Let’s say we have two couples who each bought $350,000 houses with 20% down and 15-year fixed-rate mortgages. Couple #1, Jim and Donna, bought their house in January 2022 when the typical interest rate was around 2.4%. Couple #2, Bob and Cheryl, bought their house less than two years later in January 2024—when the average rate was nearly 5.9%.5
We used our Mortgage Calculator to see what both couples will pay for their houses. To keep things simple, we left out costs for property taxes, homeowners insurance, and homeowners association (HOA) fees.
|
Jim and Donna’s House |
Bob and Cheryl’s House |
Home Value |
$350,000 |
$350,000 |
Down Payment |
$70,000 |
$70,000 |
Loan Amount |
$280,000 |
$280,000 |
Interest Rate |
2.43% |
5.87% |
Monthly Payment |
$1,858 |
$2,343 |
Total Interest Paid |
$54,440 |
$141,740 |
Total Cost |
$404,440 |
$491,740 |
Bob and Cheryl will pay over $90,000 more in interest than Jim and Donna—even though their home value and loan terms are the same.

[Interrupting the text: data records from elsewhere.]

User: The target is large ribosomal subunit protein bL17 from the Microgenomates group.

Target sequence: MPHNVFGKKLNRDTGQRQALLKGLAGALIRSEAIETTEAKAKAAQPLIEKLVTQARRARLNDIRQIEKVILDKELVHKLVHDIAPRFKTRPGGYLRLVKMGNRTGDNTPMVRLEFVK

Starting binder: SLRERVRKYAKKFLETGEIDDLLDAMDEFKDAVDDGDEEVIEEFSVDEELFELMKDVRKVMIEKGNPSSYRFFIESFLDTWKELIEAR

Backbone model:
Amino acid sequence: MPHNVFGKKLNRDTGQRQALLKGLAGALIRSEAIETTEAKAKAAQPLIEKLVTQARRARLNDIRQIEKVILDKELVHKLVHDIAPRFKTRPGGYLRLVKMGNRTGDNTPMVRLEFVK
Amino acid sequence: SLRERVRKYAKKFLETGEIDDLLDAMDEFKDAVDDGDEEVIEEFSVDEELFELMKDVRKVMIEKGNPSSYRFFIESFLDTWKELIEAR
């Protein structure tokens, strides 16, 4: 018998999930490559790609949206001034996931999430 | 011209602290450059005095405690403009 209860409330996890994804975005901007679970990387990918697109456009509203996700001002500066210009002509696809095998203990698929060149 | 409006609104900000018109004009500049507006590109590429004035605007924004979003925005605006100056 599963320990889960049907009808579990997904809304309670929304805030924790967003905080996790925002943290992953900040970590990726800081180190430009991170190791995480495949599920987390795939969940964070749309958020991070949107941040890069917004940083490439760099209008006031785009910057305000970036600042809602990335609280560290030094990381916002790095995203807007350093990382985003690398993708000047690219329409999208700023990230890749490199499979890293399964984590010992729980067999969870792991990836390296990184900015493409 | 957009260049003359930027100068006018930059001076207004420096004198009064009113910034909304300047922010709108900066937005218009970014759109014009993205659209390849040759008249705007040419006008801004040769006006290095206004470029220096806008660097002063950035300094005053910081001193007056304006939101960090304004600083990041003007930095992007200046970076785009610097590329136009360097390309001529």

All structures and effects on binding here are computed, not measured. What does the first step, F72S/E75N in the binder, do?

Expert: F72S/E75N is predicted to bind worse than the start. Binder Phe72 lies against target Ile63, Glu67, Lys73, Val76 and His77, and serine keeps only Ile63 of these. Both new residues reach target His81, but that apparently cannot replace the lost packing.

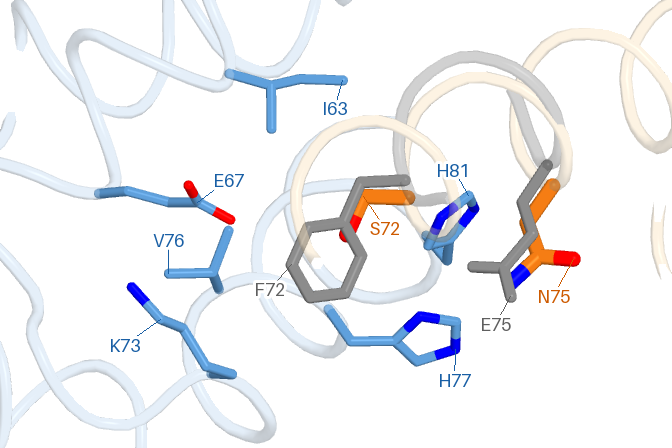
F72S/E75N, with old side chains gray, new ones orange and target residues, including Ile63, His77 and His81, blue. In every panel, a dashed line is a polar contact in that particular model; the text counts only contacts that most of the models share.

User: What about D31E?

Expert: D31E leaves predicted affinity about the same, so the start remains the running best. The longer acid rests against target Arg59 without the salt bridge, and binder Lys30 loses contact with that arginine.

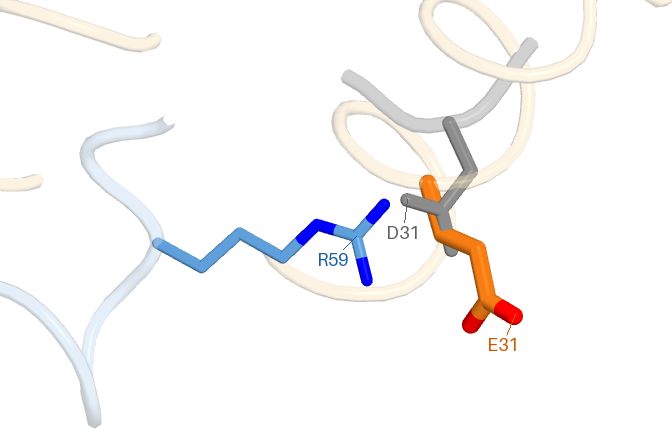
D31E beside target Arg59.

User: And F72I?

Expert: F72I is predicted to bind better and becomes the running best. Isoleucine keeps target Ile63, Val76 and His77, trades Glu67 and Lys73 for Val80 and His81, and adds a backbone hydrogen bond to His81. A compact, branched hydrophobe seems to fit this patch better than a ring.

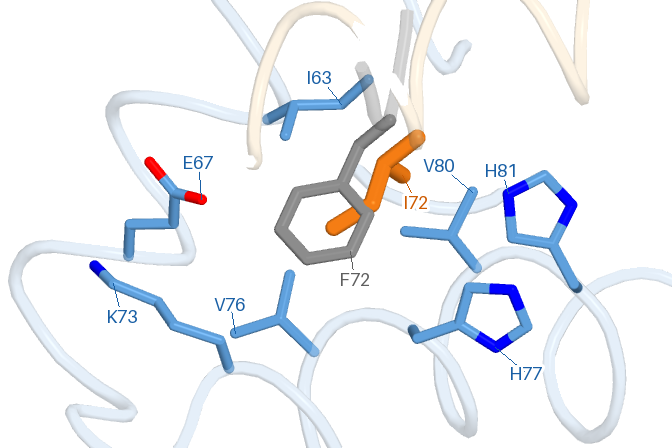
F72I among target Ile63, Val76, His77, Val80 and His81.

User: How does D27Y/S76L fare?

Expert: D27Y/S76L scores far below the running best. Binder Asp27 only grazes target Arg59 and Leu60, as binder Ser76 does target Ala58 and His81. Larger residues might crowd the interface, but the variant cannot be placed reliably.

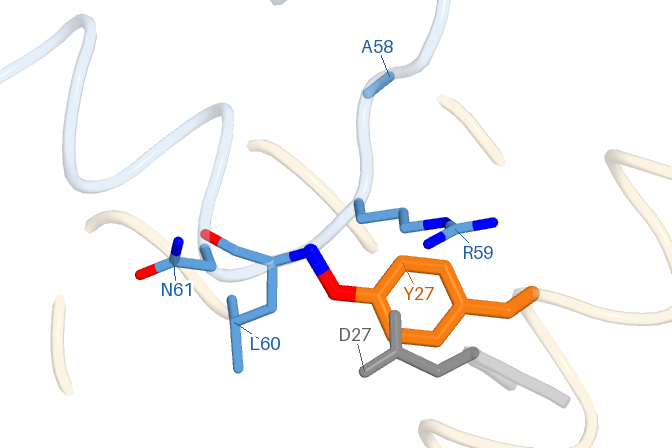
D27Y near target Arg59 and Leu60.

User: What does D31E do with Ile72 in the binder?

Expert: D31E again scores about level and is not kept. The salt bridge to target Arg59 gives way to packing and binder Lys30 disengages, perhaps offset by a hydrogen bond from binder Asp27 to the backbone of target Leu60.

Plus, Bob and Cheryl’s house payment is over $500 more per month. Ouch!
What Is the Federal Reserve?
Okay, we’ve mentioned the Fed a couple of times and talked about how interest rate hikes can affect you. But what is the Fed anyway?
Well, the Federal Reserve is the U.S. central bank that creates money and sets interest rates. Its main goal is to keep the economy running smoothly by having low unemployment and low inflation.
The Fed is kind of like a mechanic who tinkers around with a car to make it purr like a kitten, and one of its favorite tools is (shocker) interest rates.
Why Does the Fed Raise Interest Rates?
The Fed raises interest rates to encourage people to borrow less, spend less and save more—which should slow down inflation.
Now, the Fed doesn’t tell commercial banks what interest rates to charge on loans, but they do influence the banks’ rates by setting their federal funds rate. The fed funds rate is the interest rate banks charge to each other for overnight loans, and it influences most other interest rates.
So, even though the Federal Reserve doesn’t actually set mortgage interest rates, its decisions can still affect your mortgage. For example, mortgage rates went up in early 2022—even before the Fed started raising rates. That’s because banks saw what was coming and started upping interest rates to protect their profits.
The Bottom Line
No one likes it when interest rates go up, but it’s not the end of the world. This is still a great time to buy a house—you’ll just pay more than you would’ve a couple years ago. It’s also a good time to sell a house. And if you already have a fixed-rate mortgage locked in, you’re in good shape too.
While it’s smart to get the lowest possible interest rate on your mortgage, that doesn’t mean you have to wait years to buy or sell a house—or to refinance if your current loan just isn’t working for you. You get to decide when to buy a house based on what’s right for you and your family, not what the Fed is doing.